DATA EXTRACTS:
####################

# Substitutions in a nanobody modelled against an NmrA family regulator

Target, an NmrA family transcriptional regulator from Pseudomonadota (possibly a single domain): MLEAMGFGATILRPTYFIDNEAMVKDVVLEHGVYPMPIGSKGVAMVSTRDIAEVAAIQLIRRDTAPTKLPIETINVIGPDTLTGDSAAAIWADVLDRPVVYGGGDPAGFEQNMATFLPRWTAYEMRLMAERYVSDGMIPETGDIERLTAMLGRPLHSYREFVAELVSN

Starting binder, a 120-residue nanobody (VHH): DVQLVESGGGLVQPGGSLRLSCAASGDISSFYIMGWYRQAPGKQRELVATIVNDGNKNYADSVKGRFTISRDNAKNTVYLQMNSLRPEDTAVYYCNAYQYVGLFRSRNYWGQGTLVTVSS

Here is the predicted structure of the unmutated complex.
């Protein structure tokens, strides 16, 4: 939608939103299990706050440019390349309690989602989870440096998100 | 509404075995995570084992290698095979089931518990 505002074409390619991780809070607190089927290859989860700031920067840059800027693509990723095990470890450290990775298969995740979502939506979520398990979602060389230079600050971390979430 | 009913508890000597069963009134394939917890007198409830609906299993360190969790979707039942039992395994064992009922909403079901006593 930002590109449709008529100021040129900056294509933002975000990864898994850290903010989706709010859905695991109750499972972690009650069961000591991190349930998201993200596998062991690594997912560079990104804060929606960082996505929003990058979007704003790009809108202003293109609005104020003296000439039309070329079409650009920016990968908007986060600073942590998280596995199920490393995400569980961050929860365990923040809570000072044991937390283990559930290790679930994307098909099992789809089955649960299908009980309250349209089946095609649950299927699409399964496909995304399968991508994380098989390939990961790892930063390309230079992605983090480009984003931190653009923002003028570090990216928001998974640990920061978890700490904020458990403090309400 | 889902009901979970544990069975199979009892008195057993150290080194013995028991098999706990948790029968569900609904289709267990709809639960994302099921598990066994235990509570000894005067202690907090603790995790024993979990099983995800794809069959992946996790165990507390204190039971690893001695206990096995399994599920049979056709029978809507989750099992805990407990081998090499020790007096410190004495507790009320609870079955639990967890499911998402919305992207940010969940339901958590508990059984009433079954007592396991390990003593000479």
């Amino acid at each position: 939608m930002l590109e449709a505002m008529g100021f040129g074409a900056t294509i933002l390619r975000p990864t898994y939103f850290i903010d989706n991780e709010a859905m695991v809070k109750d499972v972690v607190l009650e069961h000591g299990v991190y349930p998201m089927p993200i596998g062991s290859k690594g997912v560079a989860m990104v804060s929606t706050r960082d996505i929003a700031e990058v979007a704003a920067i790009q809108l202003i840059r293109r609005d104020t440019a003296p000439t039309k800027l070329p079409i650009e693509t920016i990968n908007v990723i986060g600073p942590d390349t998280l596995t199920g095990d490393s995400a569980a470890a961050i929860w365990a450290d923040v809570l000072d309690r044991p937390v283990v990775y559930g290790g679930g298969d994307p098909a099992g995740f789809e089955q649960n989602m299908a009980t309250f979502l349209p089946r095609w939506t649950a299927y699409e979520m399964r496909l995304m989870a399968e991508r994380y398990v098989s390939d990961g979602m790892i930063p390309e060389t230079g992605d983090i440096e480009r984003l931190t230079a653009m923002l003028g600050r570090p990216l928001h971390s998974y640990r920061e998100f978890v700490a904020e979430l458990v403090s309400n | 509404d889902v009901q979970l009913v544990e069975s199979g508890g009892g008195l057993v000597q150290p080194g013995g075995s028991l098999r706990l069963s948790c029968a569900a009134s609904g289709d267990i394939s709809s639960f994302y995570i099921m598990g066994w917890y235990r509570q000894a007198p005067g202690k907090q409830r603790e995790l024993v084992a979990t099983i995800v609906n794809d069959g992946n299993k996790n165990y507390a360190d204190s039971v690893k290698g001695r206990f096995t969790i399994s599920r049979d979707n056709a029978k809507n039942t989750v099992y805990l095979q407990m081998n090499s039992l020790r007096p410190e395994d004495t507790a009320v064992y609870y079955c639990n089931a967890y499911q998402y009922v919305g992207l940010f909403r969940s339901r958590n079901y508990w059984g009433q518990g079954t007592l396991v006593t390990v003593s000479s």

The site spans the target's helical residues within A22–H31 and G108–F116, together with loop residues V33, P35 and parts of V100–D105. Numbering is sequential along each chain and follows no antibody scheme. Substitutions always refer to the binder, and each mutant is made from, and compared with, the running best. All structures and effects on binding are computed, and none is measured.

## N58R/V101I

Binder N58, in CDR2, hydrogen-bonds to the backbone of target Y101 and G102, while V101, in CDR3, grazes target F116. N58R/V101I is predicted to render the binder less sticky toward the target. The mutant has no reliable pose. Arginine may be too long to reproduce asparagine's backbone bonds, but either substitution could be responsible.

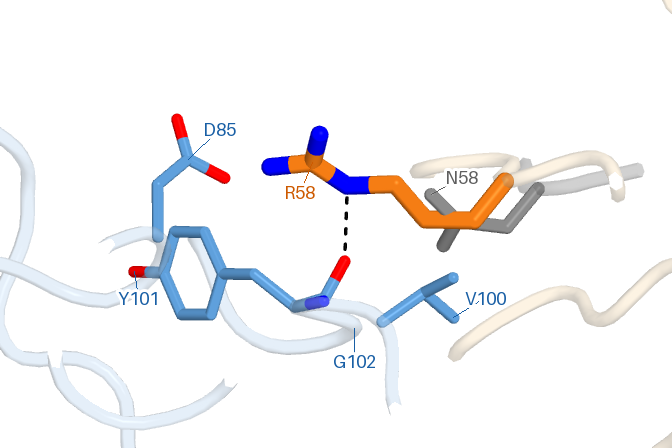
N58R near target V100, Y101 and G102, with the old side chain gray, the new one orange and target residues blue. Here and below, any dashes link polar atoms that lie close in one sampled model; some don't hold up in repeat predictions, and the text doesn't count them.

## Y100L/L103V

####################

TASK TO COMPLETE: Search the records for the string "nanobody" and report each line that has it.

COMPLETED TASK:
# Substitutions in a nanobody modelled against an NmrA family regulator
Starting binder, a 120-residue nanobody (VHH): DVQLVESGGGLVQPGGSLRLSCAASGDISSFYIMGWYRQAPGKQRELVATIVNDGNKNYADSVKGRFTISRDNAKNTVYLQMNSLRPEDTAVYYCNAYQYVGLFRSRNYWGQGTLVTVSS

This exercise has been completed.